*** Opening Exercise inputs ***
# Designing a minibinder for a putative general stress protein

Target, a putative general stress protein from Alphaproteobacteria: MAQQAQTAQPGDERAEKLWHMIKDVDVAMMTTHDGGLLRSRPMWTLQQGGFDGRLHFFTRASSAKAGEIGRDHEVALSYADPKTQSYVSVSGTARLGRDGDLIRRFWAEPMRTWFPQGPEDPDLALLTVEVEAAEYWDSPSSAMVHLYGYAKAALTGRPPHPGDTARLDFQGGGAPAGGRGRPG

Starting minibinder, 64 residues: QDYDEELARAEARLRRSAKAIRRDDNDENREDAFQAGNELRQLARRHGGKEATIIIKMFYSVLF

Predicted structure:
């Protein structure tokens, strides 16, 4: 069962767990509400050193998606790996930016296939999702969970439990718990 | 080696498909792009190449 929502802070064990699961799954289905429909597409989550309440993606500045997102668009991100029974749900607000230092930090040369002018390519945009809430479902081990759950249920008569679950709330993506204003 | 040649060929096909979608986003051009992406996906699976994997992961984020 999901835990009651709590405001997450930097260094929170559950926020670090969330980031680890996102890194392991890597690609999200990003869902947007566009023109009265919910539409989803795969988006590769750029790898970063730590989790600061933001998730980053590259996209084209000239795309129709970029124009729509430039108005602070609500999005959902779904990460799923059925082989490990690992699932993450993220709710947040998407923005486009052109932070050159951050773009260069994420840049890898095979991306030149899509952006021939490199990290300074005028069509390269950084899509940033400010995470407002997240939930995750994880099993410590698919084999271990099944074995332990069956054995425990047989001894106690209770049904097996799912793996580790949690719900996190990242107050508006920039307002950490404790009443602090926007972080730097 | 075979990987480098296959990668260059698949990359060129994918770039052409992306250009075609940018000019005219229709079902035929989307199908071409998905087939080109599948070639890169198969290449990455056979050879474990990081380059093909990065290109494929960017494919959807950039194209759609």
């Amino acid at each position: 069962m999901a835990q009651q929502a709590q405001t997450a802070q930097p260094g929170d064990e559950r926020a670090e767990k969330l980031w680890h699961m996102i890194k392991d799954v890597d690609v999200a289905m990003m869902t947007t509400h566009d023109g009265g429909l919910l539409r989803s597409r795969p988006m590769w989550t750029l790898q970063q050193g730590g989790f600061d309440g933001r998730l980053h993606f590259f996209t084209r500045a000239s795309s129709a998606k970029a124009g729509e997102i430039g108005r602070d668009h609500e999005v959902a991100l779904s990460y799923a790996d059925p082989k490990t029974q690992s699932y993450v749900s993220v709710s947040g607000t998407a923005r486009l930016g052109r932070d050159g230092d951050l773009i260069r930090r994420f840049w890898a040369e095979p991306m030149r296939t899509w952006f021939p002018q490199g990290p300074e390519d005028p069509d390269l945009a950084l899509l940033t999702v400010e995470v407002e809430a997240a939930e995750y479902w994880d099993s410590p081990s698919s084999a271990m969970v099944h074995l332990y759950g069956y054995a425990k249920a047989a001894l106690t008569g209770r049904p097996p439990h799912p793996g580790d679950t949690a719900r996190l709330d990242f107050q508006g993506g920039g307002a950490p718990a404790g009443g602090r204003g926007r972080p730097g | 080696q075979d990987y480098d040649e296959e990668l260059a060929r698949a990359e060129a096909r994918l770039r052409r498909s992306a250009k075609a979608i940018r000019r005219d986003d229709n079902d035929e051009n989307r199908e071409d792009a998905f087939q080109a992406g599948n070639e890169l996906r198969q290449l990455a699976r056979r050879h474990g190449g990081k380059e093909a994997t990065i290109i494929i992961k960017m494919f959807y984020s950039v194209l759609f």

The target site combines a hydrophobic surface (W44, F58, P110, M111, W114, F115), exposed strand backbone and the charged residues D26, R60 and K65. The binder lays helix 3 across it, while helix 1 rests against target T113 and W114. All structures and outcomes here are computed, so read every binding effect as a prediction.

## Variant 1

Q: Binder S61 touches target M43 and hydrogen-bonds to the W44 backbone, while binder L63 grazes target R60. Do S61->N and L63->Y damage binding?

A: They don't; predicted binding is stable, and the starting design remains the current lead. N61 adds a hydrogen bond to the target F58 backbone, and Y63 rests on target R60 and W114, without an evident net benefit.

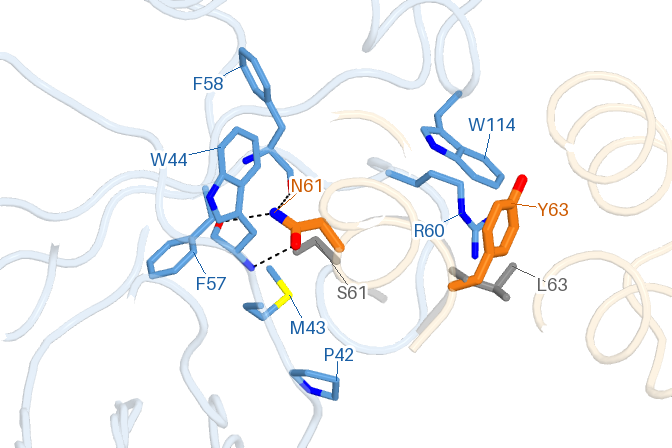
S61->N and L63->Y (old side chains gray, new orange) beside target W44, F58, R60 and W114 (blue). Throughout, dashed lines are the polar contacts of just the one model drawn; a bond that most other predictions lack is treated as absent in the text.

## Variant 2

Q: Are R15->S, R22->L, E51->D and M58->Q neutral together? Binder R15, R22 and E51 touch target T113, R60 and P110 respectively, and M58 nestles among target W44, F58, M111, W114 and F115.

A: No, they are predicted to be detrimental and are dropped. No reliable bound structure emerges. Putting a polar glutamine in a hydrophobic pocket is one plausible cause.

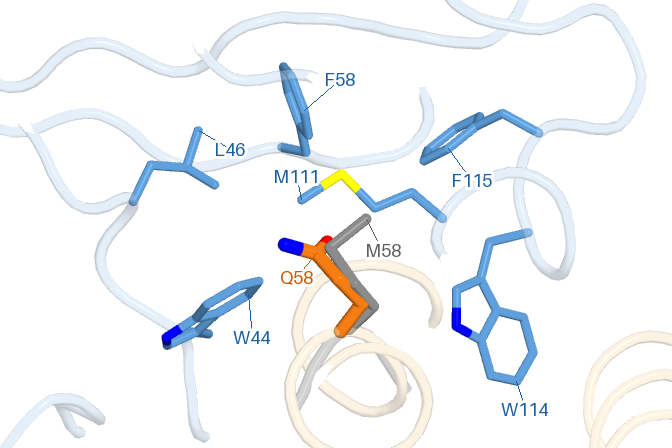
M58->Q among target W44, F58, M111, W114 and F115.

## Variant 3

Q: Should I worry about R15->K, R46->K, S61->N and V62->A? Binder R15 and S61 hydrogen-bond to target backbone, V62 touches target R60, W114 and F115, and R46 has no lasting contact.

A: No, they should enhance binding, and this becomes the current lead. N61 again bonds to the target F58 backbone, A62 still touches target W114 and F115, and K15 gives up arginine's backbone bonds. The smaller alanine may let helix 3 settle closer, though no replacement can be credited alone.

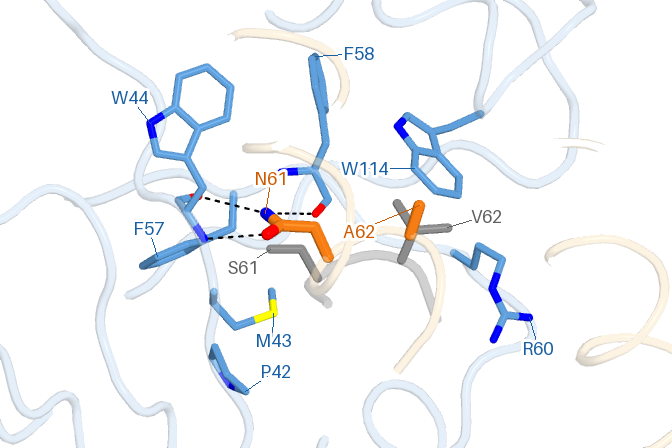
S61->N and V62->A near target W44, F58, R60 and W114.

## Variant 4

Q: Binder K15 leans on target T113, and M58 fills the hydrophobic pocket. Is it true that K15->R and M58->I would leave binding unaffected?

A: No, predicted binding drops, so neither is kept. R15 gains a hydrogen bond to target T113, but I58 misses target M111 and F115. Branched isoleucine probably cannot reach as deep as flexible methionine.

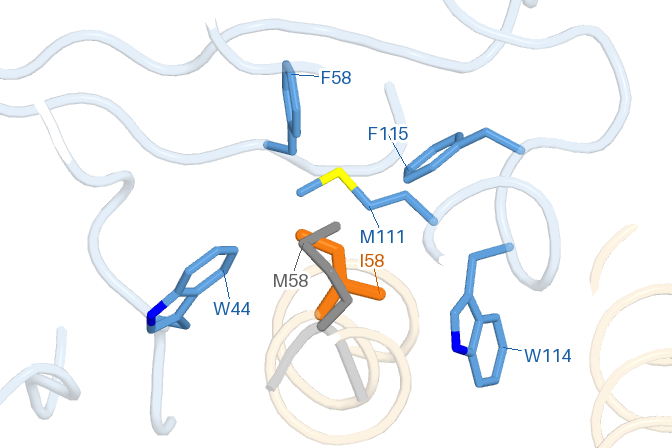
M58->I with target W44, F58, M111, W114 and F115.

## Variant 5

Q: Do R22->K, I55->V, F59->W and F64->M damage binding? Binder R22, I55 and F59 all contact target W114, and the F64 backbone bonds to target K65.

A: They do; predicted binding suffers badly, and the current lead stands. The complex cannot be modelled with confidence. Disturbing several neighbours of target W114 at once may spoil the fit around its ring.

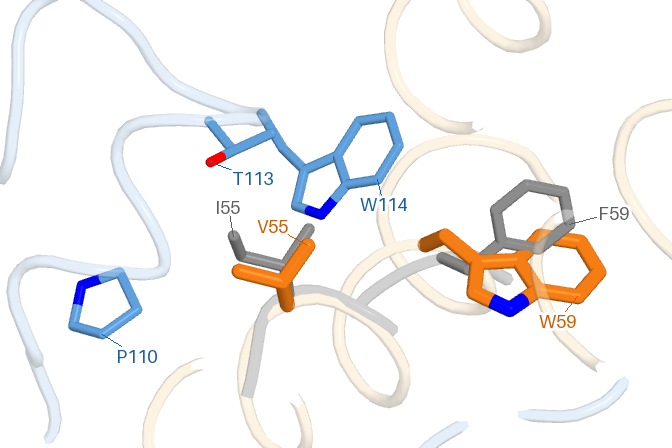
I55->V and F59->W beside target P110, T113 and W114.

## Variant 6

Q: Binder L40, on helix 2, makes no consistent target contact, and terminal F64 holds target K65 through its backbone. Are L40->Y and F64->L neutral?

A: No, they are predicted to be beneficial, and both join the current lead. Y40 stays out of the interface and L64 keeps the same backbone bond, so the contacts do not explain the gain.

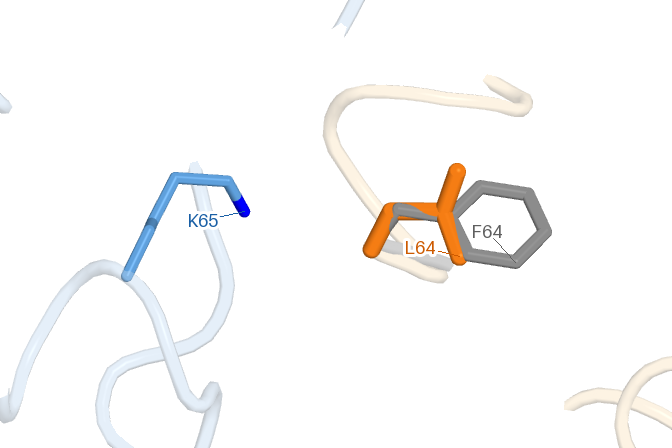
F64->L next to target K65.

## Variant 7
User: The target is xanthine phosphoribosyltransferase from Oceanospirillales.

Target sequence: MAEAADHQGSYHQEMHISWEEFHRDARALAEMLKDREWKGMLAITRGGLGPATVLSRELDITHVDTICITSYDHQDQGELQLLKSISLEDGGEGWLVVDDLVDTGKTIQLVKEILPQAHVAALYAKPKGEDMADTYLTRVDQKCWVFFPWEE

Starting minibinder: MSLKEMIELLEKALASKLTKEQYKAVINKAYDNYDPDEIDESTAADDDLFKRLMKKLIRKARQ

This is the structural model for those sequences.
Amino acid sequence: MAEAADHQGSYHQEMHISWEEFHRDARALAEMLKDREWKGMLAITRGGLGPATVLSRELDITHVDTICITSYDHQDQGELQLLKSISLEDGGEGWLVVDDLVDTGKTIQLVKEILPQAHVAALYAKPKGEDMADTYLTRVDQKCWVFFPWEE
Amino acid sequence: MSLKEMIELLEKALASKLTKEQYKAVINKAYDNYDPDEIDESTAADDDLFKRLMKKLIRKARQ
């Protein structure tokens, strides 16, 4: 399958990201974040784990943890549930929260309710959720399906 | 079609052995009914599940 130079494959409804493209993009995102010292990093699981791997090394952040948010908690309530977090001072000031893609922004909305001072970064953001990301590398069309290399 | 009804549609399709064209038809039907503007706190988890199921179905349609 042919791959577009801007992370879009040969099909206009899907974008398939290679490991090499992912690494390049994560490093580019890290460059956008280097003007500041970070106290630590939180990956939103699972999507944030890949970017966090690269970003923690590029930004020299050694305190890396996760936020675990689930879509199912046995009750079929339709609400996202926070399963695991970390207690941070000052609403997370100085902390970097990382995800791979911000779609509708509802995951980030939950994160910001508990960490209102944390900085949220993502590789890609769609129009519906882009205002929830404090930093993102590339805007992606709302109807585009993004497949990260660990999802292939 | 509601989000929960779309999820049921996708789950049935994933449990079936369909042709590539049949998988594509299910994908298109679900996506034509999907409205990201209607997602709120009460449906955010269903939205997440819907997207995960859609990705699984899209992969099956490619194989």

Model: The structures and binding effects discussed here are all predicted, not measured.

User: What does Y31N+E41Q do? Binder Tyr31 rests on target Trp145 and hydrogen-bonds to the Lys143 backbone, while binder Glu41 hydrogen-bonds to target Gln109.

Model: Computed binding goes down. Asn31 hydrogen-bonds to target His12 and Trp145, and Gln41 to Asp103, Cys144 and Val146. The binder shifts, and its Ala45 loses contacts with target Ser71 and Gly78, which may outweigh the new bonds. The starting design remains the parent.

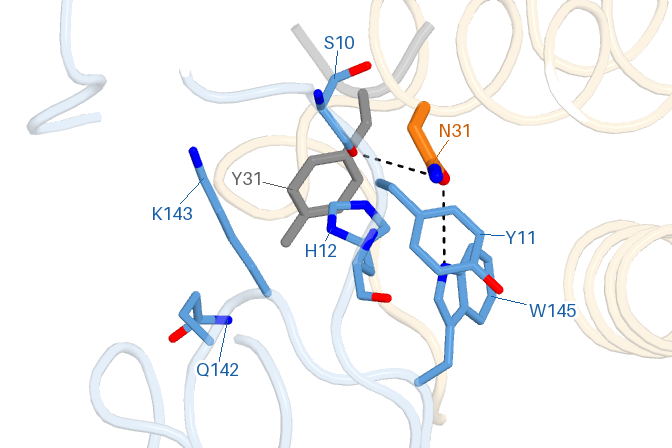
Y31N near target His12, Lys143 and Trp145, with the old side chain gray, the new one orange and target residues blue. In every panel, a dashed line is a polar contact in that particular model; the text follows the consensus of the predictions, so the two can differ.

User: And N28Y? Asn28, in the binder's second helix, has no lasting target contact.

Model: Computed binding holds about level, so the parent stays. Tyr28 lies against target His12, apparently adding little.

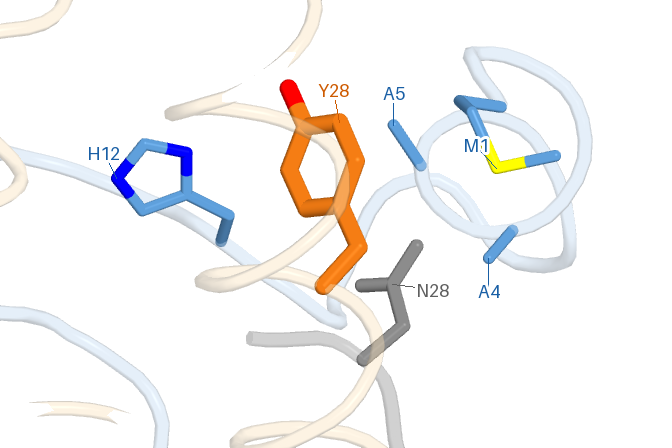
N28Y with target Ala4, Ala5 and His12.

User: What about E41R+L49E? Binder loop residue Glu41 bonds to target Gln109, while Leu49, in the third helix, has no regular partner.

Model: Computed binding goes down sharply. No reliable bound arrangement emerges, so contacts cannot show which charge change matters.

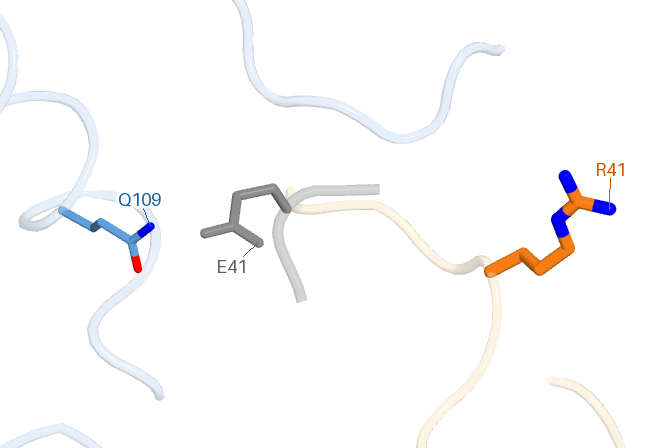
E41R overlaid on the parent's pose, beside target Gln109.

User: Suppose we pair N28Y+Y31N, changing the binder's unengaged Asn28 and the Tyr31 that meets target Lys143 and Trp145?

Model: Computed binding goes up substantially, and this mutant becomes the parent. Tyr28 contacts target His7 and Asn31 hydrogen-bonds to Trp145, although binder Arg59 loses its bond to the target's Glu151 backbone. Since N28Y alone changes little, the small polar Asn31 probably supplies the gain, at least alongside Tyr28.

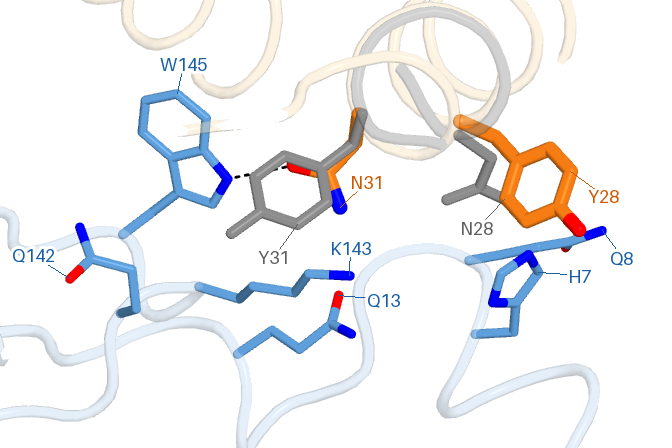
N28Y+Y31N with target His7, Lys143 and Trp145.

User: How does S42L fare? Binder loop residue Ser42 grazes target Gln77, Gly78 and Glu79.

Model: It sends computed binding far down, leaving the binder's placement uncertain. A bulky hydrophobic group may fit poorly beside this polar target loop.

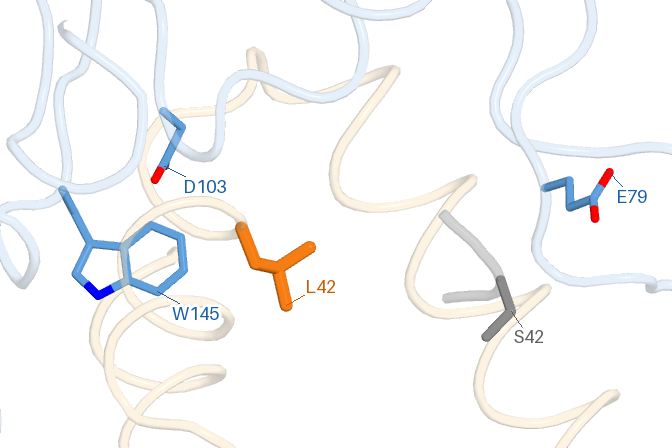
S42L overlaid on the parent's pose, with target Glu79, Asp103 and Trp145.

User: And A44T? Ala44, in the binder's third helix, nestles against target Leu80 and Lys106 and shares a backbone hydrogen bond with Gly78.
*** Closing Exercise inputs ***
To do - Going through the records above, count the lines that include the word "which". Give the number alone.

Solution for this exercise - 2